##### DATA SUPPLIED

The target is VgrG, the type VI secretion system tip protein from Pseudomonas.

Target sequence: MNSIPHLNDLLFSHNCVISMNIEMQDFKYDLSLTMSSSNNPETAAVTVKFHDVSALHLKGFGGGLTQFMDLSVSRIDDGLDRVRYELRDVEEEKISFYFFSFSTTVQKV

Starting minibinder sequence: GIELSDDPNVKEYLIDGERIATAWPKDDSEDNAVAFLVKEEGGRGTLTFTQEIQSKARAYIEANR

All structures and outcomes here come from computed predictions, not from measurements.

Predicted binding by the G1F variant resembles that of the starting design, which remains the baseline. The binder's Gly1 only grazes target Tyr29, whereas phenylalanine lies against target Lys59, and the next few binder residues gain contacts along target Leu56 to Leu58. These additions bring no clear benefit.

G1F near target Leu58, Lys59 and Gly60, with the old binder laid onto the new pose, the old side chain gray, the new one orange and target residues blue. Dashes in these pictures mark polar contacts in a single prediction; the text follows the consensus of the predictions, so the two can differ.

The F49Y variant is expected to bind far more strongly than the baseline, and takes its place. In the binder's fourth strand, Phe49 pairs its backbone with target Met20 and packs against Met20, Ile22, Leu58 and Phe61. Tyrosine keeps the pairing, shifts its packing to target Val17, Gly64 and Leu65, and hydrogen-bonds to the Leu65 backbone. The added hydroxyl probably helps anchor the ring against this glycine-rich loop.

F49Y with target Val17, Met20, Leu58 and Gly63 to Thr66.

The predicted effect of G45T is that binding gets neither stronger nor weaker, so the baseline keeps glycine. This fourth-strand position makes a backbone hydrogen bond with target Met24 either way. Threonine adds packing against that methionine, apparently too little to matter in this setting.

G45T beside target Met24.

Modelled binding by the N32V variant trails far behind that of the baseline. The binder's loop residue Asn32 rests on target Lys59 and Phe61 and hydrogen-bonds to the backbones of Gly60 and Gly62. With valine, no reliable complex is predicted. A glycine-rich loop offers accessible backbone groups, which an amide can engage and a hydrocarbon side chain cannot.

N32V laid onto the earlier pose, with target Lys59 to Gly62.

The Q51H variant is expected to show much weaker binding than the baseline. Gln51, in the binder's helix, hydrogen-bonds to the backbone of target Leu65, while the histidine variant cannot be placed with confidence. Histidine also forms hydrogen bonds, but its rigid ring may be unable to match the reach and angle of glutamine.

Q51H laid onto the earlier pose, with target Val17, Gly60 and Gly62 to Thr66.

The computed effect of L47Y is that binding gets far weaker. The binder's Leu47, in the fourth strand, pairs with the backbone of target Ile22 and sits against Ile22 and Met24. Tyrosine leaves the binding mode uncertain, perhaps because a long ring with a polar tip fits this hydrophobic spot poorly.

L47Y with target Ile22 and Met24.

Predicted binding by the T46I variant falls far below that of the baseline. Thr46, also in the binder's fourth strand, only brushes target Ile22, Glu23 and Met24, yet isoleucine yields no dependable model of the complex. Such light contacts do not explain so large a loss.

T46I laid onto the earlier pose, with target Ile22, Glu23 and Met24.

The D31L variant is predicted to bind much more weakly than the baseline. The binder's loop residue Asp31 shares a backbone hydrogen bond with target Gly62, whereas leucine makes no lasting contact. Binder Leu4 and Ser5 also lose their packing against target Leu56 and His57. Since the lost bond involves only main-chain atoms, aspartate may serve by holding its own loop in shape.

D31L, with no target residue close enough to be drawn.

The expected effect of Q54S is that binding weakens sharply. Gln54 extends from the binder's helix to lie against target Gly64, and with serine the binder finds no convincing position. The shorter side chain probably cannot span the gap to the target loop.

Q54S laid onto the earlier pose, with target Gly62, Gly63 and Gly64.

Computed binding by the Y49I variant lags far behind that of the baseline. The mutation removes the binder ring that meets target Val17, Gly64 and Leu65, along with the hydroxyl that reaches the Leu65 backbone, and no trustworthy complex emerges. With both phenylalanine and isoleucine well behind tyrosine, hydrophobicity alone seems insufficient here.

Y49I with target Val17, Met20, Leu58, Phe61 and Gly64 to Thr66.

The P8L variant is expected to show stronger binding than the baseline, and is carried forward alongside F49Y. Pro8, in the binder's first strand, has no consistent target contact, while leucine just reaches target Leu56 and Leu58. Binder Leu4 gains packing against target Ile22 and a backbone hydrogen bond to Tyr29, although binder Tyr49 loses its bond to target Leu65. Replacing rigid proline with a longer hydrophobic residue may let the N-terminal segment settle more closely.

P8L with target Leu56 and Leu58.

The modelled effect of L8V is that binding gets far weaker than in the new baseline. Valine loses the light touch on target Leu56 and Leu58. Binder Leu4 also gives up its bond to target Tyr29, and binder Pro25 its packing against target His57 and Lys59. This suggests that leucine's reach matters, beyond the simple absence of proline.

##########

TASK PROMPT: Your answer consists solely of the lines from the top of the records above through the line that contains "Predicted binding by the G1F", each echoed exactly.

ANSWER SPACE:
The target is VgrG, the type VI secretion system tip protein from Pseudomonas.

Target sequence: MNSIPHLNDLLFSHNCVISMNIEMQDFKYDLSLTMSSSNNPETAAVTVKFHDVSALHLKGFGGGLTQFMDLSVSRIDDGLDRVRYELRDVEEEKISFYFFSFSTTVQKV

Starting minibinder sequence: GIELSDDPNVKEYLIDGERIATAWPKDDSEDNAVAFLVKEEGGRGTLTFTQEIQSKARAYIEANR

All structures and outcomes here come from computed predictions, not from measurements.

Predicted binding by the G1F variant resembles that of the starting design, which remains the baseline. The binder's Gly1 only grazes target Tyr29, whereas phenylalanine lies against target Lys59, and the next few binder residues gain contacts along target Leu56 to Leu58. These additions bring no clear benefit.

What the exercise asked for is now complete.